Its sunny again. THANK goodness. After yesterday; and the day before; well; I thought that was that. We'd definitely broken the drought and we'd definitely have wet feet (along with every frickin' thing else) for the rest of our stay here in sunny south Florida.
But the sun came out to play this morning and she's stayed.
Yip - ee!
Now if the damn wind would die down it'd be perfect; but alas; one can't always have everything.
AND I finally got it through the old man's head that I just wanted a little "me" time.
Wasn't going to run away. Wasn't going to do anything nefarious. Wasn't going to go off and spend all his money.
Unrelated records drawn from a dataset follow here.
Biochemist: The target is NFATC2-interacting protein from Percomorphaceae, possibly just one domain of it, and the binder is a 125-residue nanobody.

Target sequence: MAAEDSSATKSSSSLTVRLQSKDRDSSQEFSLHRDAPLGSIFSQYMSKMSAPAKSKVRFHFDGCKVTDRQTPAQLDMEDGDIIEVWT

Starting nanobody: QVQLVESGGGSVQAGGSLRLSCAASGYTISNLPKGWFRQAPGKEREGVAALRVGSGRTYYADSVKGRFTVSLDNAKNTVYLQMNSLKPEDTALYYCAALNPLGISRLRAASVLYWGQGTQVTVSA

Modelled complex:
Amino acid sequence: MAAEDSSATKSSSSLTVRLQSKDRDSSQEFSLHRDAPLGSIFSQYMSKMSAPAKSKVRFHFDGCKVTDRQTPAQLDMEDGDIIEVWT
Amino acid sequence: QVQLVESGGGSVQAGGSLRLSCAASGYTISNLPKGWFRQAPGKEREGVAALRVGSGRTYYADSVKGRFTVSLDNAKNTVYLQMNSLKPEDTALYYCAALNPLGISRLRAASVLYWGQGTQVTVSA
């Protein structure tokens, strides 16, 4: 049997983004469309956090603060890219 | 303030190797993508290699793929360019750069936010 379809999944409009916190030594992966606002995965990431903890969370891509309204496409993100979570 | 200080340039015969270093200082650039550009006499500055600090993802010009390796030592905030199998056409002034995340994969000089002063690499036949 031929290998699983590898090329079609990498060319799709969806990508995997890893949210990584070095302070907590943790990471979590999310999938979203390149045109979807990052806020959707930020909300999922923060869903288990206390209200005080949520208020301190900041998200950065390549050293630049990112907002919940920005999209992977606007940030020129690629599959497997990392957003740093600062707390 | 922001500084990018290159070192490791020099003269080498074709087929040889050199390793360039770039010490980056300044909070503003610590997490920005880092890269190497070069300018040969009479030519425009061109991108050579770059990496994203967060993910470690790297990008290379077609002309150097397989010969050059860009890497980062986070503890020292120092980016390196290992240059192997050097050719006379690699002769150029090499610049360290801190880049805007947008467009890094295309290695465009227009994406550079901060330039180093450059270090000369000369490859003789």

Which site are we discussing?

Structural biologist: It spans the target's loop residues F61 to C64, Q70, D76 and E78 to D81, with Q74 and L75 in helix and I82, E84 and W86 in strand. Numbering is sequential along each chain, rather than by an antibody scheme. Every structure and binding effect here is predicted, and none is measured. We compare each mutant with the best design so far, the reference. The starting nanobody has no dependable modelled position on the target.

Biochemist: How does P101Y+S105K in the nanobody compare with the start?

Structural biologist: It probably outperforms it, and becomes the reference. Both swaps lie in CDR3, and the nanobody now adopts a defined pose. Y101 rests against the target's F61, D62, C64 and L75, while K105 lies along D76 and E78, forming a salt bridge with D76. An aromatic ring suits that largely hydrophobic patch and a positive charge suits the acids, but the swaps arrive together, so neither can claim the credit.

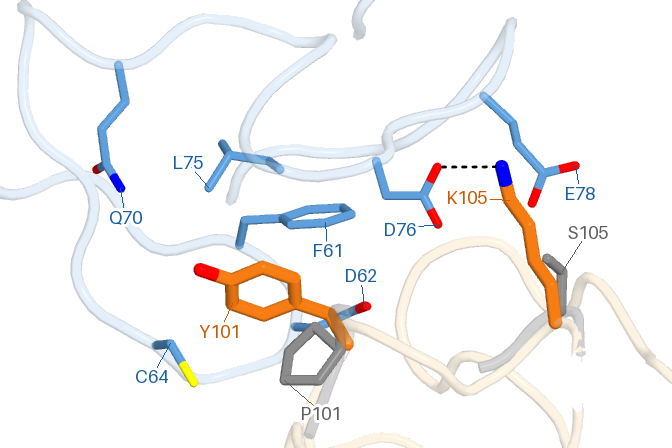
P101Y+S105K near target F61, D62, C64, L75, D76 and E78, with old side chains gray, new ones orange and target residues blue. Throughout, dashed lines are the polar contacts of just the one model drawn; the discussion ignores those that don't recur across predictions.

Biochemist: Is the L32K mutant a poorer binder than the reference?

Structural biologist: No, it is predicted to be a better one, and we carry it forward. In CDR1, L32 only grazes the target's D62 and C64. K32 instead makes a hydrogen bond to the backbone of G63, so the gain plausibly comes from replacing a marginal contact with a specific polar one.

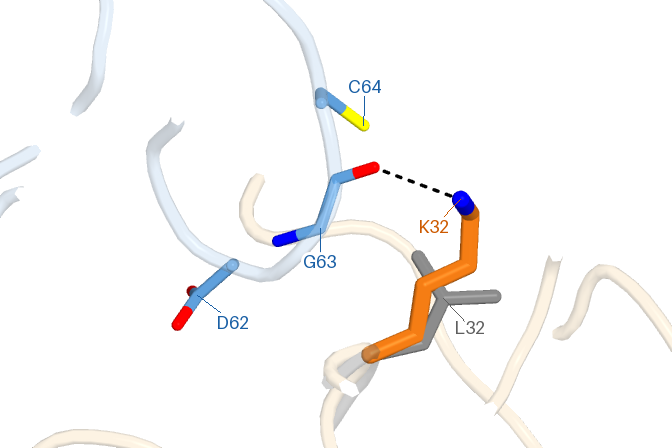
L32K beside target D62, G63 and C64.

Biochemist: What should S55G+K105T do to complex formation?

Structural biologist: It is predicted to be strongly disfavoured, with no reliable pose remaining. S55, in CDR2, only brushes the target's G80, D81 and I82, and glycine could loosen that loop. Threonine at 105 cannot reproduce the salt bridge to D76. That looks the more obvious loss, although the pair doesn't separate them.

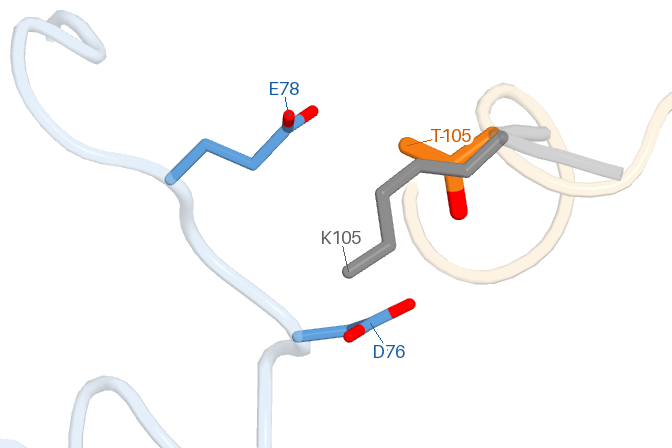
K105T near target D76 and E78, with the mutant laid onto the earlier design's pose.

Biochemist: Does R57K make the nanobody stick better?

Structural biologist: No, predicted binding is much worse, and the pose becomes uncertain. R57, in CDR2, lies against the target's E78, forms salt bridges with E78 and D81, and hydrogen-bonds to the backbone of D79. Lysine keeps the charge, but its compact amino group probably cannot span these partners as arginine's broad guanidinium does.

Just wanted to sit in the relative quiet of my own company and .... do nothing.
OK, well read the paper; clean up my e-mail; sit; get up and put some hooks up in the new RV; putter around and do whatever struck my fancy; and just hum around as I pleased.
That kind of me time. Doin' what I wanted to do or NOT do when I wanted to do or NOT do it me time.
THAT kinda time.
I don't get that when we go places. Usually.
This time I put my foot down.
Don't get me wrong. I love, love, love my Grandest kids and their parents. Love seeing their other grandparents. Love going around to the baseball games and all the goings on, etc. But at some point; I just want to stop and just stop.
Isn't that what vacations and getting away from it all stuff is about? Isn't that what you are supposed to do when you "chill?"
What ever happened to coming home tanned and rested?
OK; OK; I know I won't be doing the tan thing unless its from a spray gun; but can't I be rested for God's sake?
I mean come on people! I work 2 jobs and I'm doin' this Estate thing that "she who bore me" is givin' me fits over. Why can't I put my feet up and catch my breath here and take a minute; or 2; or what the hell; 180.
So I ask for this Sunday.
And after a little too much pushing, Mr. always-has-something-planned-and-things-to-do pushed that one inch too far. And I expressed myself in those terms that only I can.
Finally he got the message. Oh, she wants to stay at the RV without me, or the kids, or even the Grandest kids and just be.
Yes. I just want to be.
Dumb butt.
And even then he wanted me to drive him over to the ball park and leave him with friends so I "could have a car." I told him no.
Well, that was the gist. It was growled. Maybe snarled. But it was a definite negative.
He took the car and drove himself.
I do hope he's enjoying his baseball game. And I hope the Cardinals are winning. It's Spring Training here in Jupiter, FL. They're playing the Orioles today. And I'm not there.
I'm here. At my RV. I'm puttering and putering and doing what I darn well please when I please. The sun is warm, the wind a bit cool. But my oh my, not one person is here to rain on my parade.